_GOAL OF THE EXERCISE_
Please copy out each line of the listing that contains the word "helix".

_RECORD SET_
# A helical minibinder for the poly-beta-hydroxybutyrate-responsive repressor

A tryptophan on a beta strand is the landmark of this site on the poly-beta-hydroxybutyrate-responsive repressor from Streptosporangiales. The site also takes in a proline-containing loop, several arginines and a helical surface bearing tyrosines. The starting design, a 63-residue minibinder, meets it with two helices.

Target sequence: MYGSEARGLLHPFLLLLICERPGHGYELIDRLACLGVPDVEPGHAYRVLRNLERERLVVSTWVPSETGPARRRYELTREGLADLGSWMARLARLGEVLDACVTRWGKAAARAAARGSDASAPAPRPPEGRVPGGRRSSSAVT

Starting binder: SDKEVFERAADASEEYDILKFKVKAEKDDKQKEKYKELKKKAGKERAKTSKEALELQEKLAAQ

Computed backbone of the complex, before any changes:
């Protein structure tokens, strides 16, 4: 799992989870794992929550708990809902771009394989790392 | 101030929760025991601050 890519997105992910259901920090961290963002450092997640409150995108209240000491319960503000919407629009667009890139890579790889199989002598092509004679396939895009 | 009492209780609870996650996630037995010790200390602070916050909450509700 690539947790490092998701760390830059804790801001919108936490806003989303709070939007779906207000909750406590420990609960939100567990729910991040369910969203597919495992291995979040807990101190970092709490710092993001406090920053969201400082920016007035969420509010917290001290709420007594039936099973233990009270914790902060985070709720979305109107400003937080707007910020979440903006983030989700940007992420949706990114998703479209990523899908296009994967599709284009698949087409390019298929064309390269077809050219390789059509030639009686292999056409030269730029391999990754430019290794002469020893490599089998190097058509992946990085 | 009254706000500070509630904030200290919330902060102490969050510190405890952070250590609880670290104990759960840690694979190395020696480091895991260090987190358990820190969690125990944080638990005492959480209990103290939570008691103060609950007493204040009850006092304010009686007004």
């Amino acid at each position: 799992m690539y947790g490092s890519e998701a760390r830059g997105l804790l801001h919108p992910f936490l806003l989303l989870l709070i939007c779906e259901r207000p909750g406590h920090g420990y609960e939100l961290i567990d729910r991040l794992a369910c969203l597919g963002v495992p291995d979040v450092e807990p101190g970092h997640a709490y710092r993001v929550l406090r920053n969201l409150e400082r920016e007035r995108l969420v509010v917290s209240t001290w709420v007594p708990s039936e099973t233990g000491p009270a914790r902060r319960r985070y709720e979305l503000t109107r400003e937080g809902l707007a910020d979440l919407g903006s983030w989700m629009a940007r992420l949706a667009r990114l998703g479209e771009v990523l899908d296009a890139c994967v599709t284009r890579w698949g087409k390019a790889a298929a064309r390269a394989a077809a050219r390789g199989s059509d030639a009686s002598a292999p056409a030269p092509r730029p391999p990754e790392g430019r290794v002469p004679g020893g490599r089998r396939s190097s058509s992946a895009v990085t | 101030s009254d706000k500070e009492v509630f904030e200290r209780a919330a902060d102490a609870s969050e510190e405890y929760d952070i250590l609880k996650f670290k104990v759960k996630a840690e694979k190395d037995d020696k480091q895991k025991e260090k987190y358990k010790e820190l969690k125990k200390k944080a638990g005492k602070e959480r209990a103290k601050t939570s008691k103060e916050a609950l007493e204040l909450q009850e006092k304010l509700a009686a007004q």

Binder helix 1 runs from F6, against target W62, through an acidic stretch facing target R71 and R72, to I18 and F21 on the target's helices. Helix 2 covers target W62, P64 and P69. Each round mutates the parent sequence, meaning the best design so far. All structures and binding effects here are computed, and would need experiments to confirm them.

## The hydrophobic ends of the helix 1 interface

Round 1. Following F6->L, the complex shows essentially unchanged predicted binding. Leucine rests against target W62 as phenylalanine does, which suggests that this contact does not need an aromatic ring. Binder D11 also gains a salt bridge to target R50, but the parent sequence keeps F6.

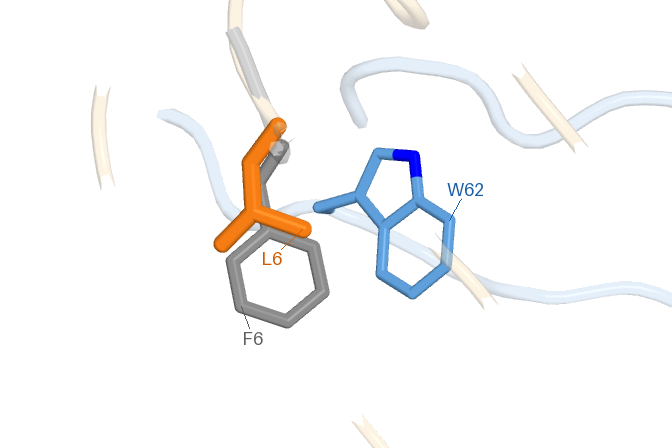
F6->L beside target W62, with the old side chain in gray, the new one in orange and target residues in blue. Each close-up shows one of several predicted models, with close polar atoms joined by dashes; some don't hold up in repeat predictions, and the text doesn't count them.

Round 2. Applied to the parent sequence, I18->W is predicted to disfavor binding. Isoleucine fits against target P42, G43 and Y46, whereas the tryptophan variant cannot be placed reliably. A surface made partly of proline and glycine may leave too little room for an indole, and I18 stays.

* * *

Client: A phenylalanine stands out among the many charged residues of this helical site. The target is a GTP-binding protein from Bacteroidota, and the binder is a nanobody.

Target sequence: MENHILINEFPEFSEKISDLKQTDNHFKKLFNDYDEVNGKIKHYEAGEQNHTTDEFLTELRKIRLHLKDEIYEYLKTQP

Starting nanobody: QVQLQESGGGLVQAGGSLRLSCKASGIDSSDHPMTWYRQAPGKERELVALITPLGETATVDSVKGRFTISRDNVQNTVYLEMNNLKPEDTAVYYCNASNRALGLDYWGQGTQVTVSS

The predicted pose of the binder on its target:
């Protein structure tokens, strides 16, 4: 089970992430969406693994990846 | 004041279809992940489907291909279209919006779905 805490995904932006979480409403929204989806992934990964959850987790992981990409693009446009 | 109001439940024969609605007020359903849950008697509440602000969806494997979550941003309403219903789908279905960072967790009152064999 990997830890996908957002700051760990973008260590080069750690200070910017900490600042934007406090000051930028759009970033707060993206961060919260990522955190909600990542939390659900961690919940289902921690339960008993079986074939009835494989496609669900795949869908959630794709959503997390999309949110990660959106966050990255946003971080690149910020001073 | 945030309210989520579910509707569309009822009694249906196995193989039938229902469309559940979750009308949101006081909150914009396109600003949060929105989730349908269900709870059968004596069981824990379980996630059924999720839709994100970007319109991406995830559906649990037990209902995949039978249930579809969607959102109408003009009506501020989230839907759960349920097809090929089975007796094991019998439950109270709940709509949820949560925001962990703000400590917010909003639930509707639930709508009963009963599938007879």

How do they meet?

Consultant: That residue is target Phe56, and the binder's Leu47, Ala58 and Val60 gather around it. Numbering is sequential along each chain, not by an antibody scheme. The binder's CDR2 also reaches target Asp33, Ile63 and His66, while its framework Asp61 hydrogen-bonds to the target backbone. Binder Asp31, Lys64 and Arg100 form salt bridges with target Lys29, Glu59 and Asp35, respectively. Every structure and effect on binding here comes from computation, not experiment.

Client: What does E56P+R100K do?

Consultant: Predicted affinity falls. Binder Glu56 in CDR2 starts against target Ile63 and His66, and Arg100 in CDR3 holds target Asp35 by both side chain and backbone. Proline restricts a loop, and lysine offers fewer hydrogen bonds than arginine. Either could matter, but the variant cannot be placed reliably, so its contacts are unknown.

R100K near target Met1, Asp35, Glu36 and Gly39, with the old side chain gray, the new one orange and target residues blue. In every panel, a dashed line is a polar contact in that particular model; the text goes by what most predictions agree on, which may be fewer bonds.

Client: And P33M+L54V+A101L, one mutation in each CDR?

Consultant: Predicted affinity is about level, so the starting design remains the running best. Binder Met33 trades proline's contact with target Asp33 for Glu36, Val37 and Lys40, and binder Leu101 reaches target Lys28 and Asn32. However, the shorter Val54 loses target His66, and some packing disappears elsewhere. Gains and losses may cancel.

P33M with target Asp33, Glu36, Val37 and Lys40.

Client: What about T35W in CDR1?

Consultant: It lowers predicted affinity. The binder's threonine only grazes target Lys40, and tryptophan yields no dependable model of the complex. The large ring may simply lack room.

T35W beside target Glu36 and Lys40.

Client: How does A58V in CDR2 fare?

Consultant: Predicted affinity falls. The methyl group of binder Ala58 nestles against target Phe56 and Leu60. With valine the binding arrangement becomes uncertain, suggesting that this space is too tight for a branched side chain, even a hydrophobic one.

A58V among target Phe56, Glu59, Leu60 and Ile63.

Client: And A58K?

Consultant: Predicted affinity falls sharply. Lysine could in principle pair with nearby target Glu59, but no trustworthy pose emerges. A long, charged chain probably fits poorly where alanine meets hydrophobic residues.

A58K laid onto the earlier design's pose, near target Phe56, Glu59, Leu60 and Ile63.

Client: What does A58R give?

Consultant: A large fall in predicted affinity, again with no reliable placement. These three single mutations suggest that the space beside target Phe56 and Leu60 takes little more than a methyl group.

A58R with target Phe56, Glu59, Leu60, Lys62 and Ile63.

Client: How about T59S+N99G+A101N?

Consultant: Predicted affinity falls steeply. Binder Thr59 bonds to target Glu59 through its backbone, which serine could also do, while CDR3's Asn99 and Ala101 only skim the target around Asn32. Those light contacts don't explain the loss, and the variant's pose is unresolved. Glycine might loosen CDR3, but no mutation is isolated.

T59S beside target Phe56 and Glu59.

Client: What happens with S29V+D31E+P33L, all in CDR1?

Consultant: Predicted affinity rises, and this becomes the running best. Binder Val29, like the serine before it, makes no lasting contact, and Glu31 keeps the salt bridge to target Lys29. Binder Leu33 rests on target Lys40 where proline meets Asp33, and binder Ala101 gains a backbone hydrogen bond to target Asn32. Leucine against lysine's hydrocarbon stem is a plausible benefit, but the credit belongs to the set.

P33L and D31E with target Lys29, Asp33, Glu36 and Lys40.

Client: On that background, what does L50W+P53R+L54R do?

_EXERCISE RESPONSE_
Binder helix 1 runs from F6, against target W62, through an acidic stretch facing target R71 and R72, to I18 and F21 on the target's helices. Helix 2 covers target W62, P64 and P69. Each round mutates the parent sequence, meaning the best design so far. All structures and binding effects here are computed, and would need experiments to confirm them.
## The hydrophobic ends of the helix 1 interface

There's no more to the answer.